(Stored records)
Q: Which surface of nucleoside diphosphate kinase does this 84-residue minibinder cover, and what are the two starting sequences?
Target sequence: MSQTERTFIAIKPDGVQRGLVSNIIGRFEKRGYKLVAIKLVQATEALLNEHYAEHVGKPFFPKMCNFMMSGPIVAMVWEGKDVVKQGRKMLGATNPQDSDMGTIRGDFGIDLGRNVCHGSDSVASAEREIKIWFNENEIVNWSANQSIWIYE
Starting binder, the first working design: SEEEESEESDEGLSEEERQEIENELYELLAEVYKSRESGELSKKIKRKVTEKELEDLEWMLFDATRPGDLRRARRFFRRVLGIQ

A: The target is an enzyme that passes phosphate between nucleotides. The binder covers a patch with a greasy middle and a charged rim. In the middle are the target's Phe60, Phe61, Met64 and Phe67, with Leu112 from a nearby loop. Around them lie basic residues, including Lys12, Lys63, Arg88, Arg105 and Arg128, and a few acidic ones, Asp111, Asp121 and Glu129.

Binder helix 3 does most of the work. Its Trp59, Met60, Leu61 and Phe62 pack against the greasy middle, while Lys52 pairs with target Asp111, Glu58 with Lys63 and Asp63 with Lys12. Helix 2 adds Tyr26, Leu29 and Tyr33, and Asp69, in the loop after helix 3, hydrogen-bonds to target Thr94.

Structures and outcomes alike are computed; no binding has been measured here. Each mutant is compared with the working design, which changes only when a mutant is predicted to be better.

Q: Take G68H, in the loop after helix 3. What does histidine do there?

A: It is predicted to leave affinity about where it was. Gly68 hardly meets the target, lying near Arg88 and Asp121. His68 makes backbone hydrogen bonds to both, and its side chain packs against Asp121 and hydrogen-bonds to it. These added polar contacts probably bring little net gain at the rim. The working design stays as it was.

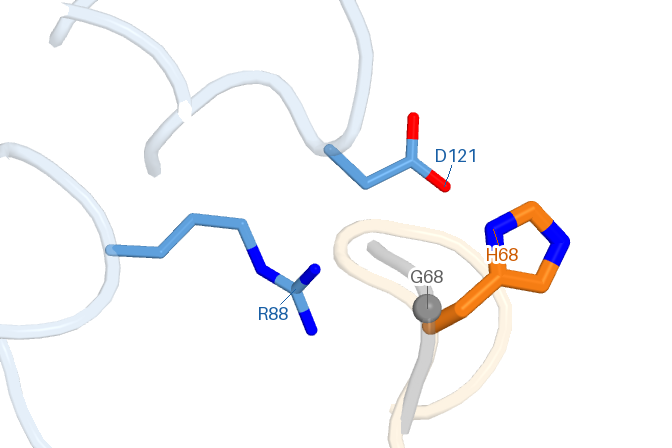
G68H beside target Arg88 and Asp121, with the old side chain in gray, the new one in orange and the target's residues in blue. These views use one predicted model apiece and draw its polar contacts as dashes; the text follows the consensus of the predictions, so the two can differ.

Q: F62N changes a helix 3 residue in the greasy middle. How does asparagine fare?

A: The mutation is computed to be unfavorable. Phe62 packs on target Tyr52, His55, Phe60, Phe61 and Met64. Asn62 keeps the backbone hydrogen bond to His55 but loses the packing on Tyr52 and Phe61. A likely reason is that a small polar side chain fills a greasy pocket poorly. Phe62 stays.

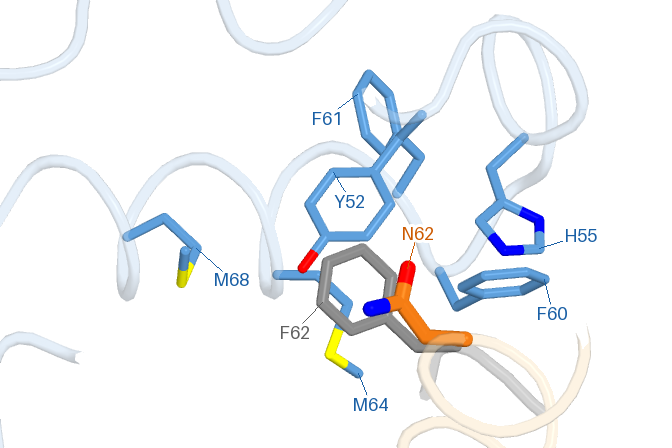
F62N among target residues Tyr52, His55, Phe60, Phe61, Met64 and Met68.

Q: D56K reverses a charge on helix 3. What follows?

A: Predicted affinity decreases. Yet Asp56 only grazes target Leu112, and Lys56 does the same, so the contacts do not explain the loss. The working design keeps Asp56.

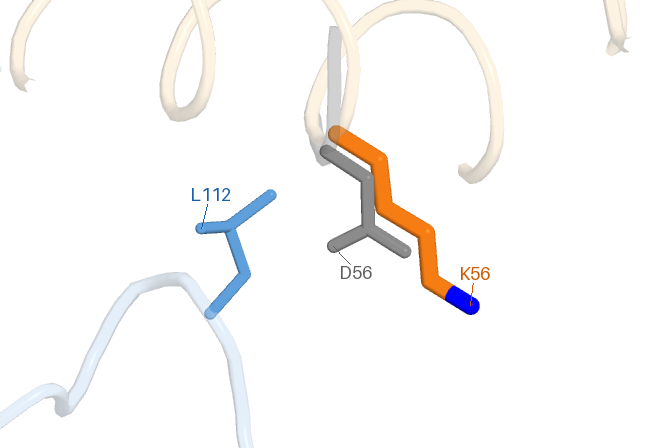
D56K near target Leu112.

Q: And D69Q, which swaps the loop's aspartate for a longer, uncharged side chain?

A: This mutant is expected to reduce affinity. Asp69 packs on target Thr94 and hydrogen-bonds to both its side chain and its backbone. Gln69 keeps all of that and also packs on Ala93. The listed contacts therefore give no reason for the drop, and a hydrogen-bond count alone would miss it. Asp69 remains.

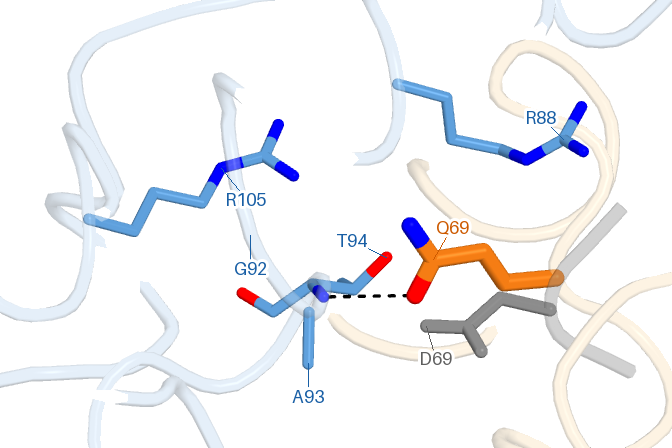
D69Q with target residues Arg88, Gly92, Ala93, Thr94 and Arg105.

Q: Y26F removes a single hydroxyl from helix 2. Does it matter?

• **Problem statement**: Print the lines above from the one with "Starting binder, the" through the one with "Binder helix 3", both included, exactly as written and nothing more.

• **Task answer**:
Starting binder, the first working design: SEEEESEESDEGLSEEERQEIENELYELLAEVYKSRESGELSKKIKRKVTEKELEDLEWMLFDATRPGDLRRARRFFRRVLGIQ

A: The target is an enzyme that passes phosphate between nucleotides. The binder covers a patch with a greasy middle and a charged rim. In the middle are the target's Phe60, Phe61, Met64 and Phe67, with Leu112 from a nearby loop. Around them lie basic residues, including Lys12, Lys63, Arg88, Arg105 and Arg128, and a few acidic ones, Asp111, Asp121 and Glu129.

Binder helix 3 does most of the work. Its Trp59, Met60, Leu61 and Phe62 pack against the greasy middle, while Lys52 pairs with target Asp111, Glu58 with Lys63 and Asp63 with Lys12. Helix 2 adds Tyr26, Leu29 and Tyr33, and Asp69, in the loop after helix 3, hydrogen-bonds to target Thr94.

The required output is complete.